[What you have to do]
Return, exactly as written, every line from the first line of the data below through the line that contains "Co-folded model of".

(Source records)
- Opening Delimiter -
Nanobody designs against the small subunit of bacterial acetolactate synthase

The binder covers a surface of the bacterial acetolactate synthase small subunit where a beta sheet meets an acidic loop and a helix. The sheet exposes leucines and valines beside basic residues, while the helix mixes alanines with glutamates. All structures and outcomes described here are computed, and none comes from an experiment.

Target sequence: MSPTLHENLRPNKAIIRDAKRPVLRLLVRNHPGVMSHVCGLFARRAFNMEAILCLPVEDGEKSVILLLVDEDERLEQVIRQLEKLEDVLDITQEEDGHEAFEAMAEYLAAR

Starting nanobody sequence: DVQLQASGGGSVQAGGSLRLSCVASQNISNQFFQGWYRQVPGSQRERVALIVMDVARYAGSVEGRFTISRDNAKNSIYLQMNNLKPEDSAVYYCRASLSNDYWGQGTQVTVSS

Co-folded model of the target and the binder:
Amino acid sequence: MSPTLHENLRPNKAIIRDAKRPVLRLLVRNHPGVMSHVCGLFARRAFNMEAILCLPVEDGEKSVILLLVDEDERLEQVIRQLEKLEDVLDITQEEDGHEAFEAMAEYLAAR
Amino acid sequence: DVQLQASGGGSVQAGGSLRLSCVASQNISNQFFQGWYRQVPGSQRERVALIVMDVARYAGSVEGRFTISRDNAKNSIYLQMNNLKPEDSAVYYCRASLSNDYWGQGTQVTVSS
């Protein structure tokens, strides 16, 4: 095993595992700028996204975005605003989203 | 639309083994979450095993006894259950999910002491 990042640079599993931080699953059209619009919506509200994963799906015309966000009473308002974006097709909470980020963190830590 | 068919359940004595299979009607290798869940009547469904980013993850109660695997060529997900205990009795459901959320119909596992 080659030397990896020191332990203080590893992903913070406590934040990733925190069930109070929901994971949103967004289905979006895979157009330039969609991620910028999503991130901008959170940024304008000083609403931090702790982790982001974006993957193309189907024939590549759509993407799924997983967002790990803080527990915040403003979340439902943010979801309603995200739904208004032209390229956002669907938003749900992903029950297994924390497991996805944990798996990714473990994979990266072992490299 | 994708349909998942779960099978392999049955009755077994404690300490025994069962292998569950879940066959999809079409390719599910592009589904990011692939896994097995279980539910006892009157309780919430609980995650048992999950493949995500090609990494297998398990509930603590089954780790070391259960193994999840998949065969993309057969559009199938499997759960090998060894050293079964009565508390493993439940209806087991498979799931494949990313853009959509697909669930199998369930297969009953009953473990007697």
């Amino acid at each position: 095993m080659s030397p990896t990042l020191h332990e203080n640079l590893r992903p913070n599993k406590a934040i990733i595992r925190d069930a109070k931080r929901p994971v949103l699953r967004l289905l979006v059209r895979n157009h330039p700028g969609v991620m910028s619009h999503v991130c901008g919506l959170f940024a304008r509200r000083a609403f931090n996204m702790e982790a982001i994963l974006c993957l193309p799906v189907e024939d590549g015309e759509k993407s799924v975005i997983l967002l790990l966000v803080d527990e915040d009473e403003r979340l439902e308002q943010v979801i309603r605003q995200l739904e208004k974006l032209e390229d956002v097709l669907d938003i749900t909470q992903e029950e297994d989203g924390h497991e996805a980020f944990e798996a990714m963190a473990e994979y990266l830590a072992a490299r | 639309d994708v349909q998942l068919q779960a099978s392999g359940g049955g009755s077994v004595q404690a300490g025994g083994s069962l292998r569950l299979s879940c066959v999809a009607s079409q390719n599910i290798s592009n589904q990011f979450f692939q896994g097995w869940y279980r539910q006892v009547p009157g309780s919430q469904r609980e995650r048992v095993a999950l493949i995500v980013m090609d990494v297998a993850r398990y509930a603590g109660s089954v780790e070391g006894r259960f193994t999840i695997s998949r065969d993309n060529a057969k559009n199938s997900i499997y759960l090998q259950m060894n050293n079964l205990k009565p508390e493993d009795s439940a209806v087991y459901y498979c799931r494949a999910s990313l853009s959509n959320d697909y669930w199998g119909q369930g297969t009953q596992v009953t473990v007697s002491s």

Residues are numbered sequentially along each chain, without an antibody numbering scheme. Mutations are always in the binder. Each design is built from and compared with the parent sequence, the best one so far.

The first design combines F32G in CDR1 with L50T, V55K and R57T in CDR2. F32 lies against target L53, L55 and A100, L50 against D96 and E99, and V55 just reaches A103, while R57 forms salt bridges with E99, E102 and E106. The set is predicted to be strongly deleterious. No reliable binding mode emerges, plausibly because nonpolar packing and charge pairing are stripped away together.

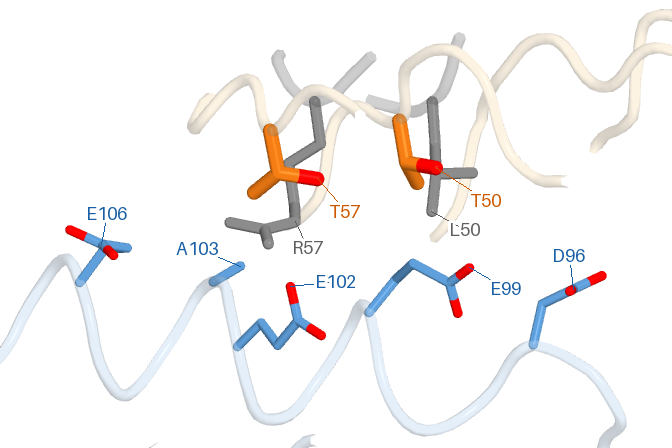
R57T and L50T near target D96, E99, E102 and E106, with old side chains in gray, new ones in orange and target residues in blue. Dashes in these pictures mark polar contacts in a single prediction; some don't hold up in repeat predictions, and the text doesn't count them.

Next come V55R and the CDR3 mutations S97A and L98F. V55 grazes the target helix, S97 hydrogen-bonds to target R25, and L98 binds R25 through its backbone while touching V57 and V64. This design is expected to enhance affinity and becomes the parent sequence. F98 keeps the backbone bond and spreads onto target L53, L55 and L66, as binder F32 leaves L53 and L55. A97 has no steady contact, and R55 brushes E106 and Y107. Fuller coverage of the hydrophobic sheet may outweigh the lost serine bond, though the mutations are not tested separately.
- Closing Delimiter -
[Output below]
Nanobody designs against the small subunit of bacterial acetolactate synthase

The binder covers a surface of the bacterial acetolactate synthase small subunit where a beta sheet meets an acidic loop and a helix. The sheet exposes leucines and valines beside basic residues, while the helix mixes alanines with glutamates. All structures and outcomes described here are computed, and none comes from an experiment.

Target sequence: MSPTLHENLRPNKAIIRDAKRPVLRLLVRNHPGVMSHVCGLFARRAFNMEAILCLPVEDGEKSVILLLVDEDERLEQVIRQLEKLEDVLDITQEEDGHEAFEAMAEYLAAR

Starting nanobody sequence: DVQLQASGGGSVQAGGSLRLSCVASQNISNQFFQGWYRQVPGSQRERVALIVMDVARYAGSVEGRFTISRDNAKNSIYLQMNNLKPEDSAVYYCRASLSNDYWGQGTQVTVSS

Co-folded model of the target and the binder:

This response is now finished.